For many business users, a device that can’t run Microsoft Office is a device they can’t use. In the past, there have been a couple of ways to edit Office docs on the iPad. You could use one of the iOS office suites—such as iWork or QuickOffice ( )—that can handle Office-format documents. Or you could use an app like CloudOn—OnLive Desktop and newcomer nivio are similar—to connect from the iPad to a remote server running Office in the cloud.
These latter solutions have had two advantages over native iOS suites like iWork: First, they run the Windows version of Office, which for many businesses is still the standard. Secondly, they don’t make you do the iTunes Dance, as some iOS office suites do—importing document files to your iPad via iTunes, then exporting them back to the Mac when you are done. Instead, with CloudOn and others, your files are stored in the cloud, where they’re accessible directly from other devices.
That said, CloudOn and its ilk have had a couple of their own problems. For one thing, whenever you’re running software remotely, it can feel awfully clunky. (CloudOn has, in my experience, felt the least clunky of these three apps.) But the other problem has been with the way some of them store your files: If you need to upload and download files to and from a vendor’s specific Web server, that can be just as inconvenient as importing and exporting them via iTunes.

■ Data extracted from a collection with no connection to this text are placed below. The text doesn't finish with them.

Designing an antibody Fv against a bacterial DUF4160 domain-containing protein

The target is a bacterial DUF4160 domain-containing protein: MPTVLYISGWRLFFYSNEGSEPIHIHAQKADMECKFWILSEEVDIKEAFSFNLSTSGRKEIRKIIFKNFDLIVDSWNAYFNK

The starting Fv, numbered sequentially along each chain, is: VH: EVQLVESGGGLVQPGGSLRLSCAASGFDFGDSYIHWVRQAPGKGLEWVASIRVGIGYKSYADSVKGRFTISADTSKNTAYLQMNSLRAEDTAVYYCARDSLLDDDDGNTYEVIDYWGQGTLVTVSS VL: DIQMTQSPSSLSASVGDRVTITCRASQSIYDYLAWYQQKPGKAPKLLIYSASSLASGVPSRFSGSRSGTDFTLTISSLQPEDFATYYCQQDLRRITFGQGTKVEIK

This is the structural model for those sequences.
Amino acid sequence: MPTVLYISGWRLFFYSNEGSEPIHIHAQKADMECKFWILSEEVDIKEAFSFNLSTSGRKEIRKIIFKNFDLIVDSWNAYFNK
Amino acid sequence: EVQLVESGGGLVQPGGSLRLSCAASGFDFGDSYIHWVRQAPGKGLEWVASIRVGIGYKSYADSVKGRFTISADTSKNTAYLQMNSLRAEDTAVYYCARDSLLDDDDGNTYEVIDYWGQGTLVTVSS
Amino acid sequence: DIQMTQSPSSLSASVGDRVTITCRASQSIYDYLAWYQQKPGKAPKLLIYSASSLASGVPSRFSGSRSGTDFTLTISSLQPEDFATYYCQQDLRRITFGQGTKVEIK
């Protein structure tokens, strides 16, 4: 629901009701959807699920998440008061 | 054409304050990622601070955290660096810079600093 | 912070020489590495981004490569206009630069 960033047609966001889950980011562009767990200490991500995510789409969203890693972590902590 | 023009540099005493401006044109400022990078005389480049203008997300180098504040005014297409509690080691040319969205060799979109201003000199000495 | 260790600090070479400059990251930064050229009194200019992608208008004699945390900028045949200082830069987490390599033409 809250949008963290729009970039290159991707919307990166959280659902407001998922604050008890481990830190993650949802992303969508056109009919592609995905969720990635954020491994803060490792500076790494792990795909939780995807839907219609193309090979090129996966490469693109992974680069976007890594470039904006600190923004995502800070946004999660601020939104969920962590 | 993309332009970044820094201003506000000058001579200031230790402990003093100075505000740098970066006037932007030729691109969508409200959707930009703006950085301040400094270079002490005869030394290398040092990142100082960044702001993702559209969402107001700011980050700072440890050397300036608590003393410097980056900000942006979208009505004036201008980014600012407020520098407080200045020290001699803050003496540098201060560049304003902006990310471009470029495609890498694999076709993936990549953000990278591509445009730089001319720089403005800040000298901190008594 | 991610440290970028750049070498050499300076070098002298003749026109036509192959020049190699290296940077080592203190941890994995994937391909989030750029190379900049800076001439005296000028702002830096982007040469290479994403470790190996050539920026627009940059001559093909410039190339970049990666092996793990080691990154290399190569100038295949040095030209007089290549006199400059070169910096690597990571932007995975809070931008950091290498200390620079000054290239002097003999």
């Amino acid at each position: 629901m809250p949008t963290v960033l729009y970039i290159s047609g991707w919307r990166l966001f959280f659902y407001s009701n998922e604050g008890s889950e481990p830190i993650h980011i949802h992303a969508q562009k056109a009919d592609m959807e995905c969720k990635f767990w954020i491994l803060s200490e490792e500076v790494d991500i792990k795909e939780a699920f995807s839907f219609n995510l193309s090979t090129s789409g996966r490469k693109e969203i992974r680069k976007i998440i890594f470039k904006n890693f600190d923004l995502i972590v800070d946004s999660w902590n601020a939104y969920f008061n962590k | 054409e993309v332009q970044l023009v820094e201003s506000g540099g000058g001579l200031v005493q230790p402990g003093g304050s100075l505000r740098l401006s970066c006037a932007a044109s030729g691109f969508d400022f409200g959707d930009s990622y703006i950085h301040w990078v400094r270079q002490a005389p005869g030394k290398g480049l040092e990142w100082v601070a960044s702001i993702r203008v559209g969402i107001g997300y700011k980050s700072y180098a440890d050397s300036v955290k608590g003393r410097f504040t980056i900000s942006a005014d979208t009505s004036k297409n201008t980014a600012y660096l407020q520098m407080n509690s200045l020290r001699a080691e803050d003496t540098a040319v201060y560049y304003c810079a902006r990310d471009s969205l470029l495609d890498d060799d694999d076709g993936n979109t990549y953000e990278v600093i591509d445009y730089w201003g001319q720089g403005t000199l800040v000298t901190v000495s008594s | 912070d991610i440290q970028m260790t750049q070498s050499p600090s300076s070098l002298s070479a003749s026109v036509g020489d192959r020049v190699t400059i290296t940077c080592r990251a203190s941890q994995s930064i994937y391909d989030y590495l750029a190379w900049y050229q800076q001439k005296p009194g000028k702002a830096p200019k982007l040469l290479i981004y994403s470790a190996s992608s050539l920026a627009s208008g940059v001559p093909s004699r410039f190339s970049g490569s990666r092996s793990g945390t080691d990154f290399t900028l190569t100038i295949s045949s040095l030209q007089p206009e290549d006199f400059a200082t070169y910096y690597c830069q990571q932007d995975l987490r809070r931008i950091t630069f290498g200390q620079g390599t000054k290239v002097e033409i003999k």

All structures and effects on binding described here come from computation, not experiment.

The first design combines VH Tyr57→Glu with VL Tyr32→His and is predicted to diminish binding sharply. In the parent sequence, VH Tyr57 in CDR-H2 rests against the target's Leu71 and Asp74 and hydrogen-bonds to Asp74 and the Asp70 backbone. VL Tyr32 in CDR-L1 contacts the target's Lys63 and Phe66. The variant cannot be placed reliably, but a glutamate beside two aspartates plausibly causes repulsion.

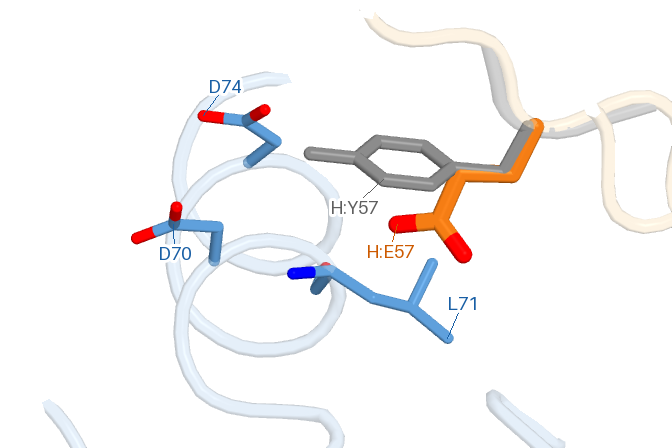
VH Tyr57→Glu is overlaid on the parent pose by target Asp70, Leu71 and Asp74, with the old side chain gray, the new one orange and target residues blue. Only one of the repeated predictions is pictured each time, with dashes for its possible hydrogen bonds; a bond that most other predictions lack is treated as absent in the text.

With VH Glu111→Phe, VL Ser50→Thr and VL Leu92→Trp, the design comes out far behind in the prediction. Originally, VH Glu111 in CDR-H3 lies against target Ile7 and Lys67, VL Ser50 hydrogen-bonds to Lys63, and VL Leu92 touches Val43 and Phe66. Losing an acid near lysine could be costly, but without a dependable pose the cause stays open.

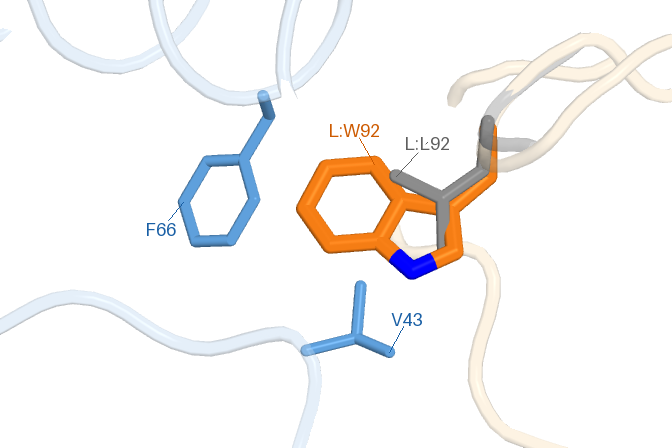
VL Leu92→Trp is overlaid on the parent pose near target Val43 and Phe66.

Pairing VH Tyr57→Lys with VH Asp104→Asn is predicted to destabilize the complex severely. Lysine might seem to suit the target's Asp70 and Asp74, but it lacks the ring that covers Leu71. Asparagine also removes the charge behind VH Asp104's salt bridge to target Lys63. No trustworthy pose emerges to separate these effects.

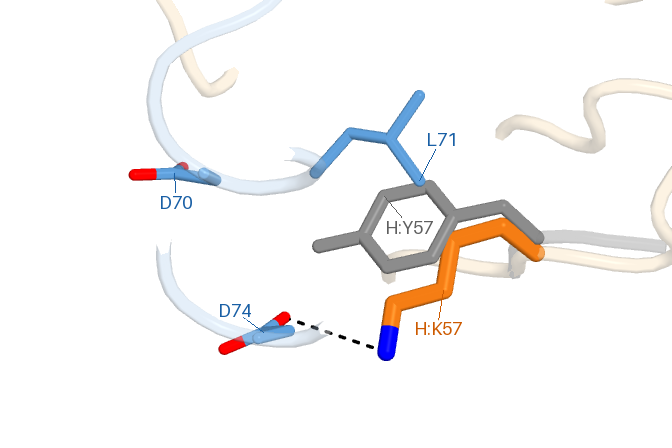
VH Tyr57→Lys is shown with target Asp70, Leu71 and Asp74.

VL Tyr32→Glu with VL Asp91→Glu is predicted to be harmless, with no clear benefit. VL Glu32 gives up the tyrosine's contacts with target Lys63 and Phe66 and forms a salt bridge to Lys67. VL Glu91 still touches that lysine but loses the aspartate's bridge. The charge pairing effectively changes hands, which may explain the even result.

CloudOn’s support for Dropbox has given it an edge over its competitors. It means the app fits better into existing Dropbox-based workflows. OnLive Desktop offers Dropbox access of a sort, but it isn’t as smooth: You use its built-in browser to access your Dropbox account via the Web; that access isn’t integrated into the app to the degree that it is in CloudOn. And nivio says it will offer Dropbox connectivity in a future iteration, but it isn’t here yet.
Version 2.0 of the CloudOn app expands on those advantages by adding Box.net to your cloud-storage options. It also provides access to Adobe Reader as well as to the Office suite; there’s a file viewer that can display PDF, PSD, and other graphics formats; and the app offers better integration with the iPad’s email tools, so you can open and send Office-format attachments more easily.
The CloudOn app and service are both currently free, but the company does plan on introducing a tiered pricing plan at some point in the future.
CloudOn's simple user interface, Dropbox integration and smart tweaks make it the clear leader in bringing full-blown Microsoft Office functionality to the iPad.